- _Assignment_
Begin the copy at the line containing "## Variant 3: heavy-chain L50V/G54S" in the data below and end it at the line containing "## Variant 4: light-chain Y32D", keeping each line exact and leaving out pictures.

(Data items)

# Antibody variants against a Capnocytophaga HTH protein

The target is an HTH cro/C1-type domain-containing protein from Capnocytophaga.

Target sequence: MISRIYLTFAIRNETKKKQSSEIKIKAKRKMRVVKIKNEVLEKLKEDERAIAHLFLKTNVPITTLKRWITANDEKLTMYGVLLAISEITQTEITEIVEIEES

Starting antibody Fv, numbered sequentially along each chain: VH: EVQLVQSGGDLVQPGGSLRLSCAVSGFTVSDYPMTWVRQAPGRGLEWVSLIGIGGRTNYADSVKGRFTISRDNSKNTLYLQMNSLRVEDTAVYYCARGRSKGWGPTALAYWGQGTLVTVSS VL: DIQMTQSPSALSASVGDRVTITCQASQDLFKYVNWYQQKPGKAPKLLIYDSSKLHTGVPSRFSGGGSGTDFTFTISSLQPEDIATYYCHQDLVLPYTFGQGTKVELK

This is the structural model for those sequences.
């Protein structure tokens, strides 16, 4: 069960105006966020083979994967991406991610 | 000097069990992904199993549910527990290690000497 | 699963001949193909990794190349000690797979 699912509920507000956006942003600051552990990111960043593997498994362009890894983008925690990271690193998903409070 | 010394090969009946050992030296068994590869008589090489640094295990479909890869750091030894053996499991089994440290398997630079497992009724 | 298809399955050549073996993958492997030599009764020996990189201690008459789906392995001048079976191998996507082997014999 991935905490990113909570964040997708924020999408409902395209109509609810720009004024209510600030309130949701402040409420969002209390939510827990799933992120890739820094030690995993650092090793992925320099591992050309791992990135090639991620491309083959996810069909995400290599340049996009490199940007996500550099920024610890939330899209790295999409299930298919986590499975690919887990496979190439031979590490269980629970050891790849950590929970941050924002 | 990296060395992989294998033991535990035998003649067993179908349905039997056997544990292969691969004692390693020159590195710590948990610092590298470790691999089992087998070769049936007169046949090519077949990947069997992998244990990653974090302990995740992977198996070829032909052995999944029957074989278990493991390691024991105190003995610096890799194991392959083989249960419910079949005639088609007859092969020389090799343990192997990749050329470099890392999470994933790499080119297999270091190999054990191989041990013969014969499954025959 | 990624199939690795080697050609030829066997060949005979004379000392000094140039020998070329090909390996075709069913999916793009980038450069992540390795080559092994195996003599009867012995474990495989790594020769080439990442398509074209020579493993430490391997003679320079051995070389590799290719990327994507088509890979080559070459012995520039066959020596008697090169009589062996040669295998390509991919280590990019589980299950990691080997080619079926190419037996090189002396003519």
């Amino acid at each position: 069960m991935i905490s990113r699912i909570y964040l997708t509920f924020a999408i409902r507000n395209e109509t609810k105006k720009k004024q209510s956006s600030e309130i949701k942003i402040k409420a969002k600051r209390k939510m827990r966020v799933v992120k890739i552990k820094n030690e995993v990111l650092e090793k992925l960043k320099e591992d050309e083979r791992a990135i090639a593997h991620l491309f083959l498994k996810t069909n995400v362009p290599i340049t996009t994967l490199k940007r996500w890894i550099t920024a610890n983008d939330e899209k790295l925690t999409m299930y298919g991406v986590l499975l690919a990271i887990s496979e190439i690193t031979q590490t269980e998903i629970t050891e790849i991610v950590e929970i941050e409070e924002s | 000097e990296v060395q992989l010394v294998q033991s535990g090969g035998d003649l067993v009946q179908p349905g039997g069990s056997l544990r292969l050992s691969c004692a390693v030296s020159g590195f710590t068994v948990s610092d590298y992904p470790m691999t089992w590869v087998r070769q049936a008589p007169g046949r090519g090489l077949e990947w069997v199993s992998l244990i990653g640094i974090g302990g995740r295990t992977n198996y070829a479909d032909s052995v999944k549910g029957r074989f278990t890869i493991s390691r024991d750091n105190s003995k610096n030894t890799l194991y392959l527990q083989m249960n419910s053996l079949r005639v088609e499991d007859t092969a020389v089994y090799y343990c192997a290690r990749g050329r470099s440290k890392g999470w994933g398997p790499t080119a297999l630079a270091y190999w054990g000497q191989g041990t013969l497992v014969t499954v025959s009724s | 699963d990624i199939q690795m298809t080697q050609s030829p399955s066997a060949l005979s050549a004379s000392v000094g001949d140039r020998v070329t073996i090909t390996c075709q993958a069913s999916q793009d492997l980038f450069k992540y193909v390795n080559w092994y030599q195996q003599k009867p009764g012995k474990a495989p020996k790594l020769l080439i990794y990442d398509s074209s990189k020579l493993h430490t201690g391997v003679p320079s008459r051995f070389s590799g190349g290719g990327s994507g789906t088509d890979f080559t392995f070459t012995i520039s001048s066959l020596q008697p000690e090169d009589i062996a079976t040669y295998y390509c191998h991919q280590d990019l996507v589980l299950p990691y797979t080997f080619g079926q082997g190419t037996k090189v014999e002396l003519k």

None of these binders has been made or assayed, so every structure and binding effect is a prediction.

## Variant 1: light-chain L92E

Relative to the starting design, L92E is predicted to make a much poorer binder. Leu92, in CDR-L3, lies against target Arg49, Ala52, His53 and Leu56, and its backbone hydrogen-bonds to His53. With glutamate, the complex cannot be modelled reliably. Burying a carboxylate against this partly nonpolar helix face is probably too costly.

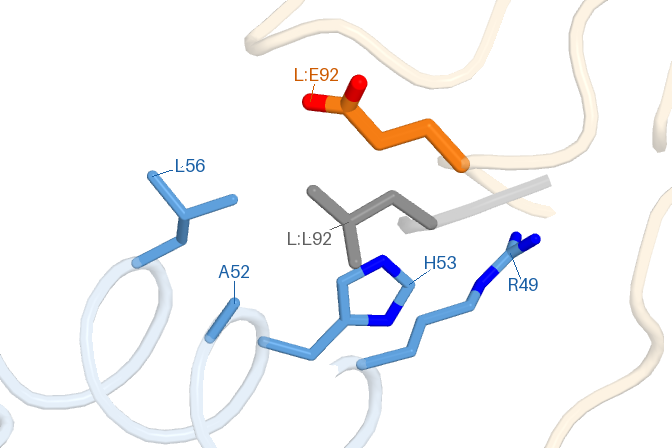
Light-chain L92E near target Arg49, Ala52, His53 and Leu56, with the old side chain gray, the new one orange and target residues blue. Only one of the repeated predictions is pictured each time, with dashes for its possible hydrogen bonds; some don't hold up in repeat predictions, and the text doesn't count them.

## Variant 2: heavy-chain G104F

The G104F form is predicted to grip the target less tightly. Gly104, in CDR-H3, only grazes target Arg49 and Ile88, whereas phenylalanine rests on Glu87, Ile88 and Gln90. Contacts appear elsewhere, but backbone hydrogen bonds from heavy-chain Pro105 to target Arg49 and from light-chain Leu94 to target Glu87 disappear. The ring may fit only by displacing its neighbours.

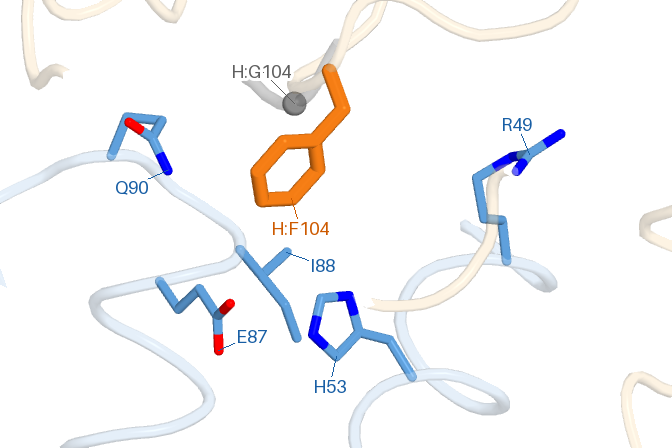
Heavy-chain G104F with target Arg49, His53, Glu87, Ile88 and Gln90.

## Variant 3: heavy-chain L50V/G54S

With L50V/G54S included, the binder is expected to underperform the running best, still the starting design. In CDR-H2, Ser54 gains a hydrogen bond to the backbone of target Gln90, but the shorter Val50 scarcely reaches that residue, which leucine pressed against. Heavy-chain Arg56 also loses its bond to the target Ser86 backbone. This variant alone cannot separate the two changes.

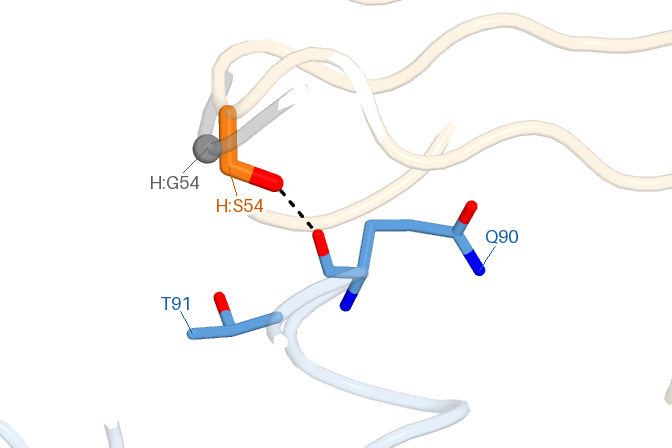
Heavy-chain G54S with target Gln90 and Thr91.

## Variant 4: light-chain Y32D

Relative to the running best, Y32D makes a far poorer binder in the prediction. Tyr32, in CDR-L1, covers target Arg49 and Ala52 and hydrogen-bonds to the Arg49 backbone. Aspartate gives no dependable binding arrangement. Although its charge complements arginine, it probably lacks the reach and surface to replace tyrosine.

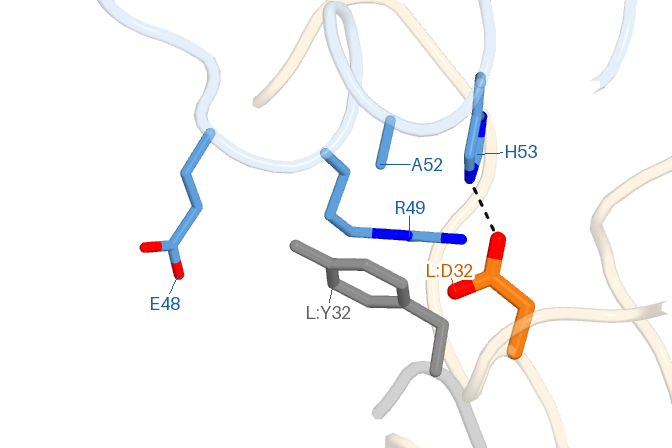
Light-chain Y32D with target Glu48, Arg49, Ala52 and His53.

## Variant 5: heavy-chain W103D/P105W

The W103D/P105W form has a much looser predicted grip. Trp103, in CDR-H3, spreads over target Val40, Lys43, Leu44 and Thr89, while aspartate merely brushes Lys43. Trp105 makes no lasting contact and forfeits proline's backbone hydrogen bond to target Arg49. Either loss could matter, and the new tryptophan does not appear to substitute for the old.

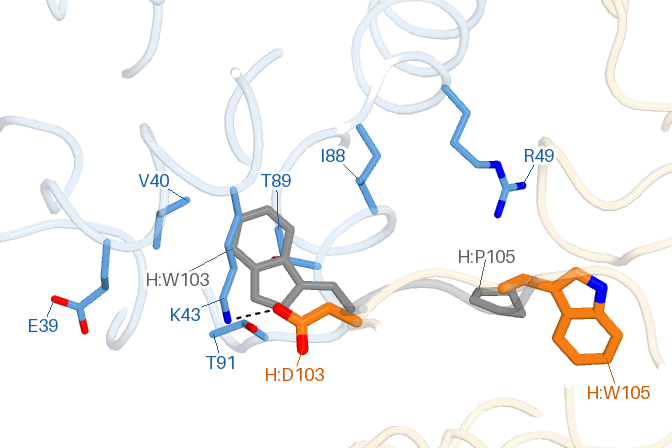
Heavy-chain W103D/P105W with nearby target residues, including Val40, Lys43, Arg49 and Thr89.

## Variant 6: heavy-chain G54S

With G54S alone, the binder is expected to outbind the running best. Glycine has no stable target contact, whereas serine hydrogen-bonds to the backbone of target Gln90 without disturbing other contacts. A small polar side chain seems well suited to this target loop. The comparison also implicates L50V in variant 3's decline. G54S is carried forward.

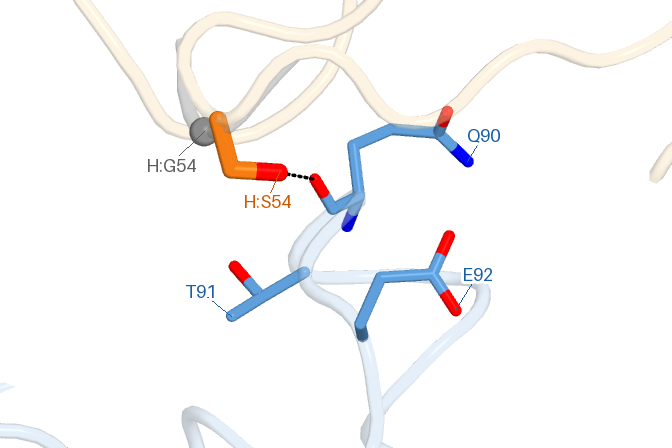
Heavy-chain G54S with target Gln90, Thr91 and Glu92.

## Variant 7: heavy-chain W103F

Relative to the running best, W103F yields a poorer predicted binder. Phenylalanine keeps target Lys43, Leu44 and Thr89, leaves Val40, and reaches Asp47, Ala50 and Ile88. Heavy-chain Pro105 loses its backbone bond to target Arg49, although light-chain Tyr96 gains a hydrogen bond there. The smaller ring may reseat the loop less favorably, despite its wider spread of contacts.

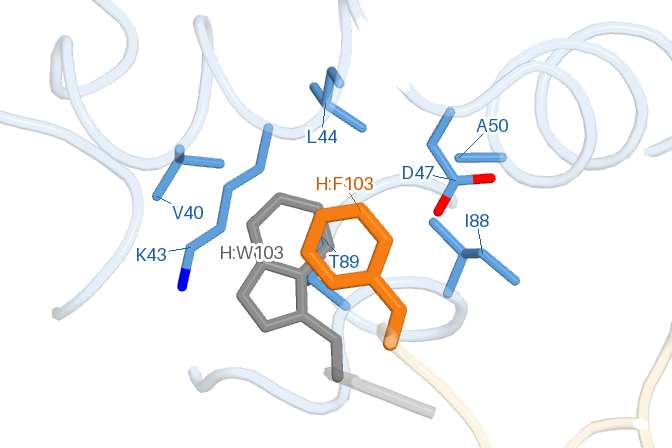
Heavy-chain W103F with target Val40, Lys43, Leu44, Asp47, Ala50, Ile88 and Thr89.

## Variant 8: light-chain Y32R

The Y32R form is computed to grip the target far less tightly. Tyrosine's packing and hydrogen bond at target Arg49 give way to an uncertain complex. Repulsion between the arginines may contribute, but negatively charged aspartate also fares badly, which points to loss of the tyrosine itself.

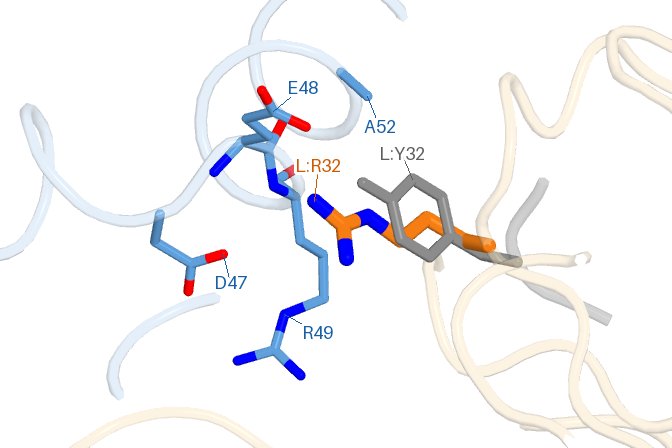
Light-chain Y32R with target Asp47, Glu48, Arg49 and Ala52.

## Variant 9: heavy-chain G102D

- _Written answer_
## Variant 3: heavy-chain L50V/G54S

With L50V/G54S included, the binder is expected to underperform the running best, still the starting design. In CDR-H2, Ser54 gains a hydrogen bond to the backbone of target Gln90, but the shorter Val50 scarcely reaches that residue, which leucine pressed against. Heavy-chain Arg56 also loses its bond to the target Ser86 backbone. This variant alone cannot separate the two changes.

Heavy-chain G54S with target Gln90 and Thr91.

## Variant 4: light-chain Y32D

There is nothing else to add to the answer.